Rosenau had only been on the job six weeks. He and his wife Hedda had recently moved from Chicago. Rosenau started out as a weekend reporter and producer, and later would be promoted to full-time reporter.
But so much of life is about timing. And at that moment, the hungry, young reporter licked his chops at this impeccable good fortune.
“I had never been up to Mt St Helens,” Rosenau said. “I had seen it in the distance, it was steaming. There had been a series of minor eruptions. I took a cameraman north of the mountain.
We went off onto one forest road to a town called Morton. The ash was really thick there, covering just about everything.”
Rosenau first saw a teenager going down the street on a bicycle, a rooster tail of ash flying out from behind. He then passed a corral and saw poor horses with ash on their backs. “I interviewed the mayor,” he said. “He was concerned about where they were going to put all this ash. The air was full of stuff and you couldn’t see the mountain. And the Toutle River was just a mess.”
In the weeks after the major eruption, Rosenau continued to report on the mountain.
“I got a hankering to get closer,” he said. “I was dying to see this.”
Rosenau had never been in a helicopter before, but he was going in one now. The pilot was a Vietnam War veteran. When the vet realized he had a newbie on board, he decided to liven things up even more.
“He decided to give me a thrill ride,” Rosenau said with a chuckle. “He flew upside one ridge. When you hit the top, the other side drops off. Oh my god, the sensation of the world dropping away!”
As the helicopter approached the mountain, Rosenau fell almost speechless.
“The [eruption] had caused such devastation,” he said. “Flying over it, it was like someone had taken a giant comb and raked the trees down for miles and miles... It was a huge pattern of devastation.

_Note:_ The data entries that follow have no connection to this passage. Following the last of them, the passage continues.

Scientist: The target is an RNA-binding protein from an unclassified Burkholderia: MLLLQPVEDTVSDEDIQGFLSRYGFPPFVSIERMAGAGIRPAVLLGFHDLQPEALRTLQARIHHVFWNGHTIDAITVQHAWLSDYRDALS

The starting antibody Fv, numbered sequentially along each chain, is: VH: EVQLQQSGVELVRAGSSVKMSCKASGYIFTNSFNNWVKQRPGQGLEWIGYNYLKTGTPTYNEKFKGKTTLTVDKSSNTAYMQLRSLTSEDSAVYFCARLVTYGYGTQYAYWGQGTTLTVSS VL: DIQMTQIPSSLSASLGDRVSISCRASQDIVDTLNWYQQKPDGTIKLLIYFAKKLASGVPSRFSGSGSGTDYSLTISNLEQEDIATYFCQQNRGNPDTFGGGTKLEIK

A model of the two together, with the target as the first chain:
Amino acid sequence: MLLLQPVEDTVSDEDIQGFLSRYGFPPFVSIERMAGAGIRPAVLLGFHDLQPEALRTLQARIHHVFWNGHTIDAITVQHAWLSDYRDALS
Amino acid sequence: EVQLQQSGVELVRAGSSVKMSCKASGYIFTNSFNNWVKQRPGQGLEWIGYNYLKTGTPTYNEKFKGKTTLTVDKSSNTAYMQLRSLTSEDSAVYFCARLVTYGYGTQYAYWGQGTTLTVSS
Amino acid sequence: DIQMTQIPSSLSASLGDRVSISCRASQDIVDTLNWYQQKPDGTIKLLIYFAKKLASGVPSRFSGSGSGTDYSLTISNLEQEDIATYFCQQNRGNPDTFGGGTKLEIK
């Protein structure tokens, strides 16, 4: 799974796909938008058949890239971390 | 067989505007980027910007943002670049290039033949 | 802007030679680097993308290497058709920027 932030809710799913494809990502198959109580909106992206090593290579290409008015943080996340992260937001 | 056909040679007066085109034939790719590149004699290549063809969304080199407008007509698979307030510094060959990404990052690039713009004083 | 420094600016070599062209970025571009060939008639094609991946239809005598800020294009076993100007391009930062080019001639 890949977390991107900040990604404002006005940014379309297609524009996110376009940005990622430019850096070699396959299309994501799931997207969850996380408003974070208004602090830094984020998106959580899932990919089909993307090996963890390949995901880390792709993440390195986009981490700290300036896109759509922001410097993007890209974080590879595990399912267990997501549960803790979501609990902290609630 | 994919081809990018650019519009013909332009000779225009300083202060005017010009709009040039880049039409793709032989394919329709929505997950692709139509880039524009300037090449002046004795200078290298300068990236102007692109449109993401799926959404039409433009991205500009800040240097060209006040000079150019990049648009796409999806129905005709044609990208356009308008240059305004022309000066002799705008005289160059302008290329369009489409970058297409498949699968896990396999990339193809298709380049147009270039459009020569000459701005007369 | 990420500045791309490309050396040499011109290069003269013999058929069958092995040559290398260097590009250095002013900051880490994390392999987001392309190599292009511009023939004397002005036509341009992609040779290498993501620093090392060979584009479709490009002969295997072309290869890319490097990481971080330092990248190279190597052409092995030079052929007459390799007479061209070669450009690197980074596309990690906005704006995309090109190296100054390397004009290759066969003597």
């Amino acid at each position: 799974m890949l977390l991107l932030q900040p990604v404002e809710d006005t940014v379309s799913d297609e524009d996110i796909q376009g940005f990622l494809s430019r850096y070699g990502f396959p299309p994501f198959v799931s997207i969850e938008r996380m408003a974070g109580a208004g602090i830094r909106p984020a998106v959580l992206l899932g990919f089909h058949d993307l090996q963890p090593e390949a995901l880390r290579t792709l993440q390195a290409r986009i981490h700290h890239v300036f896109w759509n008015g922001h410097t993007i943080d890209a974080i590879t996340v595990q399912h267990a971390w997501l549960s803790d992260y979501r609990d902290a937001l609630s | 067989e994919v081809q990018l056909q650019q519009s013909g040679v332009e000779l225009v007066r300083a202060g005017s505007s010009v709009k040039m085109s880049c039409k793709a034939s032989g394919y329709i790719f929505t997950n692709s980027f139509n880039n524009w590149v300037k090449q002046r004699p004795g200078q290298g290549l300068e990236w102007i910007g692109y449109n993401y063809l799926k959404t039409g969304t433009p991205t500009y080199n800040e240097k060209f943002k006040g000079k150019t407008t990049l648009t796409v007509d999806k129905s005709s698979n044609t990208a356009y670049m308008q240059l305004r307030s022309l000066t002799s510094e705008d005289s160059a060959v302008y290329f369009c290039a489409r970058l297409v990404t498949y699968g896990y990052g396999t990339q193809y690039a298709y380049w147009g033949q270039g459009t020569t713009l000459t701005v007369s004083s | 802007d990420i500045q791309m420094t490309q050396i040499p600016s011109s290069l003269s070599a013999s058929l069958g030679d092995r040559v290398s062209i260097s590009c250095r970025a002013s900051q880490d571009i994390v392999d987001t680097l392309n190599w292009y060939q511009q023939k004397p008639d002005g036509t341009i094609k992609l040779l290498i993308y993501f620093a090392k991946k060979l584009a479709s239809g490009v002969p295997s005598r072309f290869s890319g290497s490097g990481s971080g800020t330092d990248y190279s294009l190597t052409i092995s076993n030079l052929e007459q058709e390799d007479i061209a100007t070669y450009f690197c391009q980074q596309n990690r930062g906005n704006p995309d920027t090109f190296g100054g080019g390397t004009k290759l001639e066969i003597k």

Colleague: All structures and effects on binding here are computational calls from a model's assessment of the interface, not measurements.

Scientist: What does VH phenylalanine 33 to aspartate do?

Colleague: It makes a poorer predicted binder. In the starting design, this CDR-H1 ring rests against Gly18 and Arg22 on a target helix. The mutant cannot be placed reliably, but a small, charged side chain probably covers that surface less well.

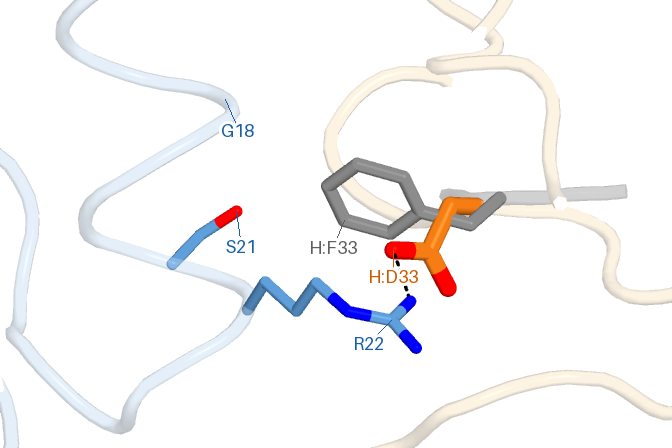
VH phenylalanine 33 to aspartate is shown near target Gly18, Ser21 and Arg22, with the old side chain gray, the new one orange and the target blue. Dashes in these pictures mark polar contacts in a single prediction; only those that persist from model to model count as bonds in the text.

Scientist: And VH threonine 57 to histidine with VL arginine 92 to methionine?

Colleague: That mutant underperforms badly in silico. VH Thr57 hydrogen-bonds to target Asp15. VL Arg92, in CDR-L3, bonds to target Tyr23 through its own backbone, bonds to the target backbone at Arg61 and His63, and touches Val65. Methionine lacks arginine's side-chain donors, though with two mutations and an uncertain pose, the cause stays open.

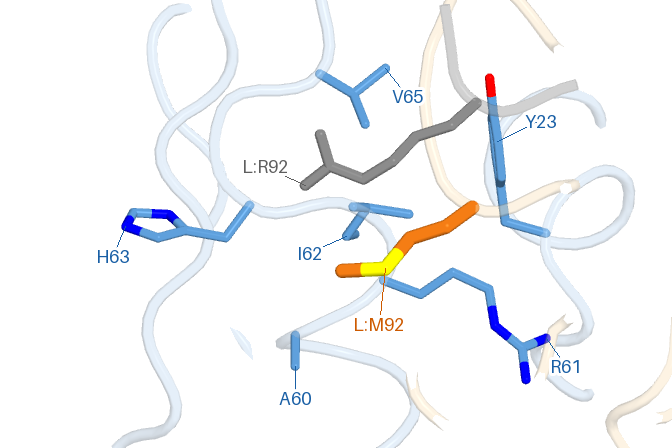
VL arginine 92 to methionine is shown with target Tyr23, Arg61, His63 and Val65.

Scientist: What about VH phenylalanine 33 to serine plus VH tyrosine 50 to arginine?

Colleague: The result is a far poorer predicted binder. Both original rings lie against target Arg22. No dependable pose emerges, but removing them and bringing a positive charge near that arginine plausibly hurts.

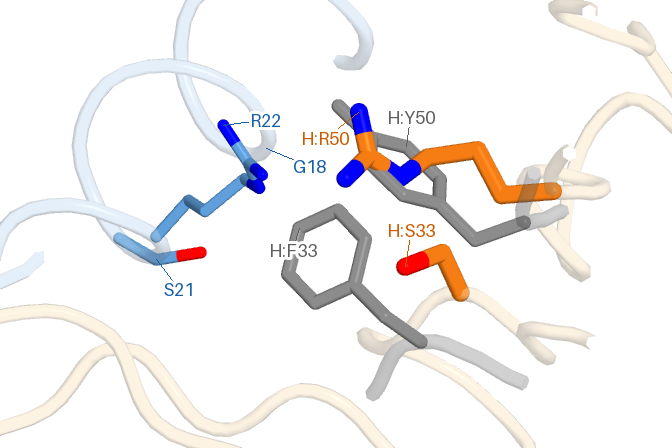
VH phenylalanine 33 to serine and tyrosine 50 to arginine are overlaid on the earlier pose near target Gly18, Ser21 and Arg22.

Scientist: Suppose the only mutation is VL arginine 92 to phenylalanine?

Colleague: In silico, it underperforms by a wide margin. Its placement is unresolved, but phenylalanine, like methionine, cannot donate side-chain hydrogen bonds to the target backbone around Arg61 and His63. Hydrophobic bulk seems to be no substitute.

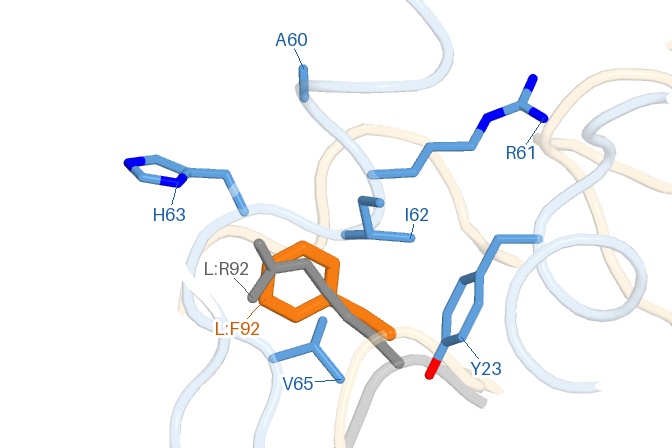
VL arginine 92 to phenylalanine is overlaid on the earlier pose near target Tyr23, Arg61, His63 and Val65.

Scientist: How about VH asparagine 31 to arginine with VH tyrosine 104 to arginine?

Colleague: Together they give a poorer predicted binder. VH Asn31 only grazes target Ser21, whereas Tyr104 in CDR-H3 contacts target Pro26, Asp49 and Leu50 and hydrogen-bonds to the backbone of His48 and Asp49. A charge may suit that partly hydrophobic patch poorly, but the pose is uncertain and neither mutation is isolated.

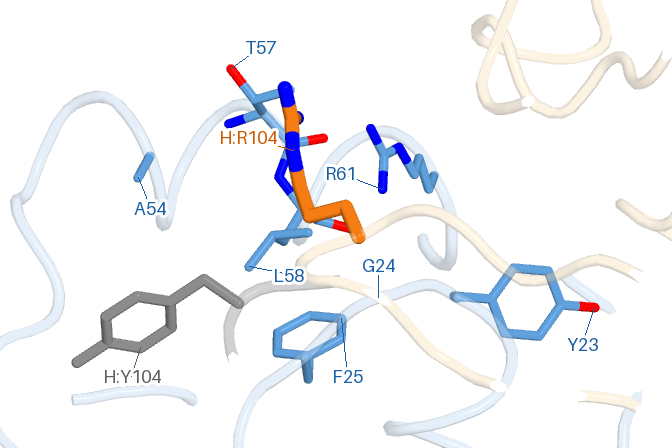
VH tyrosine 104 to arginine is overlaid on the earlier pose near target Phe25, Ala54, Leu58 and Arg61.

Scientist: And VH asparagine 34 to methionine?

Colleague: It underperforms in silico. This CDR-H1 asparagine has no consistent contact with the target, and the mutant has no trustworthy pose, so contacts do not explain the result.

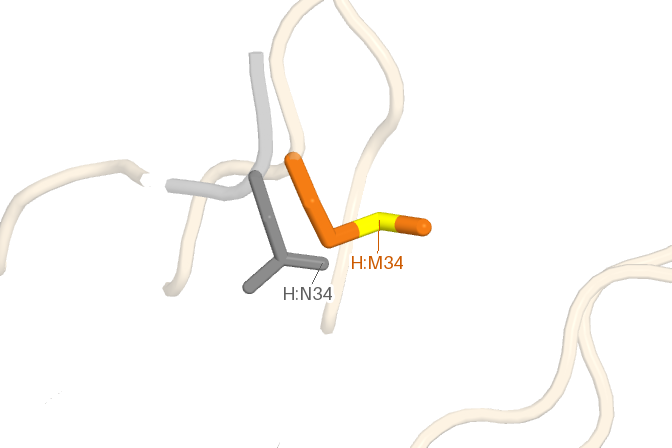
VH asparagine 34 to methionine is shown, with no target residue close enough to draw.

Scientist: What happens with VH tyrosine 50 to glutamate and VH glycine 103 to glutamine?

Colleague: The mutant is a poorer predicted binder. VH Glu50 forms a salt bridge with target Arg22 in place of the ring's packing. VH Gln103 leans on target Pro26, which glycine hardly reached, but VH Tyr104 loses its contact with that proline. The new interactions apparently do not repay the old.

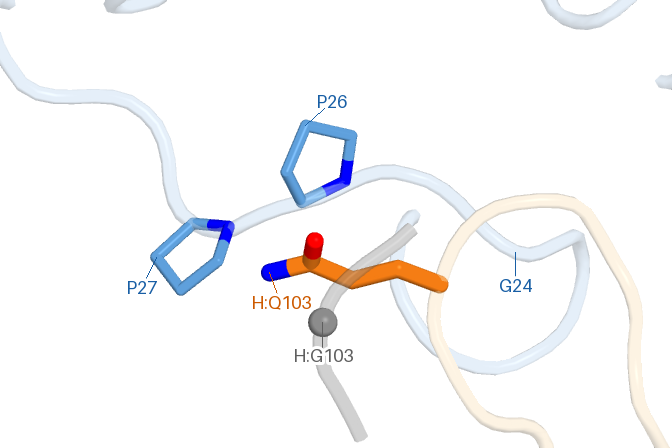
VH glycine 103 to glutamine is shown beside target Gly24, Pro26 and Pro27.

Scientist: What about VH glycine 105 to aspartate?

We landed across from Spirit Lake. From that location you could look straight into the crater.”
In early 1981, Rosenau’s rebellious streak came to light. He decided to land within the crater itself. The Forest Service had no idea of his plans, and they wouldn’t have approved. Only geologists and members of the Forest Service were allowed access.
“We convinced our pilot to land there,” Rosenau said. “It was a cloudy day. We got out and walked around a little bit. I started thinking `I’ve got a three year old boy and I would like to see him again.’ We took as many pictures as we could and then got out of there. It was the first time a newsman had landed in there. I had a sensation of great danger.”
But the itch to return to the crater struck again. This time around they sought approval and received it. A beautiful day greeted the small KGW crew. The helicopter dropped them off and then flew to a safe spot.
“We had footage of the helicopter leaving the crater,” Rosenau said. “It helped to tell the story.”
As the helicopter disappeared from sight, Rosenau stood in amazement.
“I was expecting it to be silent,” he said. “But what was weird was that there were loud pops and bangs. It was the sounds of rocks tumbling down the sides of the crater. We managed to walk around there. We talked to the geologists who were busy setting up their instruments. One of them had to climb the lava dome.
“There were times you could look between the rocks and see the glowing red of lava,” he said. “And the heat would go up your pant legs. It was truly an amazing landscape. Very exciting to be there.
“When we were done, we radioed the pilot and told him `we’re out of tape and tired and ready to go!’”
The finished product was a seven-minute story, quite long by industry standards. The story was well-received by the Oregon audience, and subsequently picked up by NBC.
“At the time I had been watching a lot of the David Attenborough series Life on Earth,” Rosenau said. “He had a remarkable ability to use himself and walk through something to describe a scene. And ever since with my family I have referred to that [St Helens] story as my David Attenborough stand up.”